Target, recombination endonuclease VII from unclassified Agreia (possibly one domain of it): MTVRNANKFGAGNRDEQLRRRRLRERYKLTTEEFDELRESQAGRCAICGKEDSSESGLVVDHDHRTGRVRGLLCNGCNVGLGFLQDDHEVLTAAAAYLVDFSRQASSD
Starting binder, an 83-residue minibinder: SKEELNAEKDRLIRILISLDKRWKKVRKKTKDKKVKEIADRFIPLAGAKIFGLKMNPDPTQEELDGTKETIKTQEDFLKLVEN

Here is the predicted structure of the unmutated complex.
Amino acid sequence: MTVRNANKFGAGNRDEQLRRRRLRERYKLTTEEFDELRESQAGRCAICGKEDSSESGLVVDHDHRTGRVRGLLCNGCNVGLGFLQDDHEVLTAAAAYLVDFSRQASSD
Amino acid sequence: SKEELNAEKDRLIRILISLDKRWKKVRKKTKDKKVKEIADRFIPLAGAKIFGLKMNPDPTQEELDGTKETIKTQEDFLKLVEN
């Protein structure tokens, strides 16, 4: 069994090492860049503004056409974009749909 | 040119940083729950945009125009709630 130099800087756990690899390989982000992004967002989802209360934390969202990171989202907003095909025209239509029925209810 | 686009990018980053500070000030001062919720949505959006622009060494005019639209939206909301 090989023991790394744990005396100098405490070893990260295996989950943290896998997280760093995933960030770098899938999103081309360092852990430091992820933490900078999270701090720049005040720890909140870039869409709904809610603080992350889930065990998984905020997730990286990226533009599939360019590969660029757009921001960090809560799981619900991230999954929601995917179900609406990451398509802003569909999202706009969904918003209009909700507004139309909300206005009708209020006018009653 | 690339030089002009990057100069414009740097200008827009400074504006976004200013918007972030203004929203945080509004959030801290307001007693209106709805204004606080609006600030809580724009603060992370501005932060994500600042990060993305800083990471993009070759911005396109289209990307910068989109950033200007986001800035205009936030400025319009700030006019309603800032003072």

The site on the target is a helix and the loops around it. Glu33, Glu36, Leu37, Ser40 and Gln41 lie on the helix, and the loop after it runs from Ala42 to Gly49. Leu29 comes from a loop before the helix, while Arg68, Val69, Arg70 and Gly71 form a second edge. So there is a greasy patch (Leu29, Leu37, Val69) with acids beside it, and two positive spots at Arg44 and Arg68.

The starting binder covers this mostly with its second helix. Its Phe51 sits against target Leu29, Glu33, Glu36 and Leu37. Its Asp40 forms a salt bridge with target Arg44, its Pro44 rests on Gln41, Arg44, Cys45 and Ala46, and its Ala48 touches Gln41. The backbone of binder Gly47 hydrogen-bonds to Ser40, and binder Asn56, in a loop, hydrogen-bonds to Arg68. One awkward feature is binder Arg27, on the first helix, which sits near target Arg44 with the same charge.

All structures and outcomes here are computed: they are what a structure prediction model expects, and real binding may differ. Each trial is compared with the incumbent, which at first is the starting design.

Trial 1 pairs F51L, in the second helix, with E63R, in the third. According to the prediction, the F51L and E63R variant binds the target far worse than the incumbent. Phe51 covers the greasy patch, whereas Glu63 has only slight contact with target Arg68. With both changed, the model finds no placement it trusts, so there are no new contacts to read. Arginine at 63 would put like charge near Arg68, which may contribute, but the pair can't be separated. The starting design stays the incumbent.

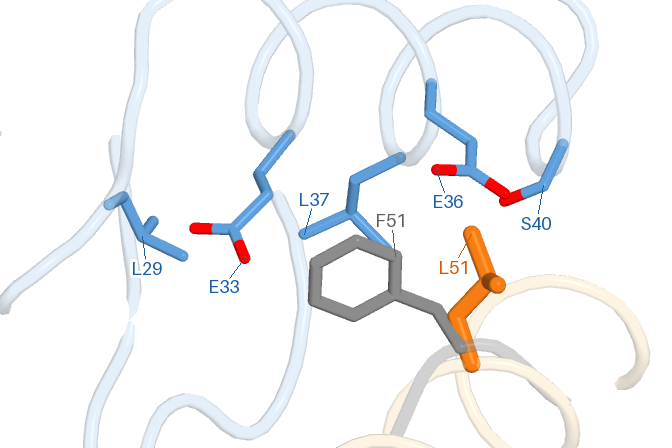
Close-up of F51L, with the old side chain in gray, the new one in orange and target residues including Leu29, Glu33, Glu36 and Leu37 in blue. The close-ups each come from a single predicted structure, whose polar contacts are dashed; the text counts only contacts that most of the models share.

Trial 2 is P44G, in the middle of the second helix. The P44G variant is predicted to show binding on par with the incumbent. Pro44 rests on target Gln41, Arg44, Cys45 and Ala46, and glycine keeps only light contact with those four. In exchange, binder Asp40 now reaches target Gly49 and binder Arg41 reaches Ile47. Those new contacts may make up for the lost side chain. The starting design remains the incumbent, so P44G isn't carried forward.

▶ Exercise prompt
For the string "SKEELNAEKDRLIRILISLDKRWKKVRKKTKDKKVKEIADRFIPLAGAKIFGLKMNPDPTQEELDGTKETIKTQEDFLKLVEN", show each line of the listing where it appears.

▶ Task response
Starting binder, an 83-residue minibinder: SKEELNAEKDRLIRILISLDKRWKKVRKKTKDKKVKEIADRFIPLAGAKIFGLKMNPDPTQEELDGTKETIKTQEDFLKLVEN
Amino acid sequence: SKEELNAEKDRLIRILISLDKRWKKVRKKTKDKKVKEIADRFIPLAGAKIFGLKMNPDPTQEELDGTKETIKTQEDFLKLVEN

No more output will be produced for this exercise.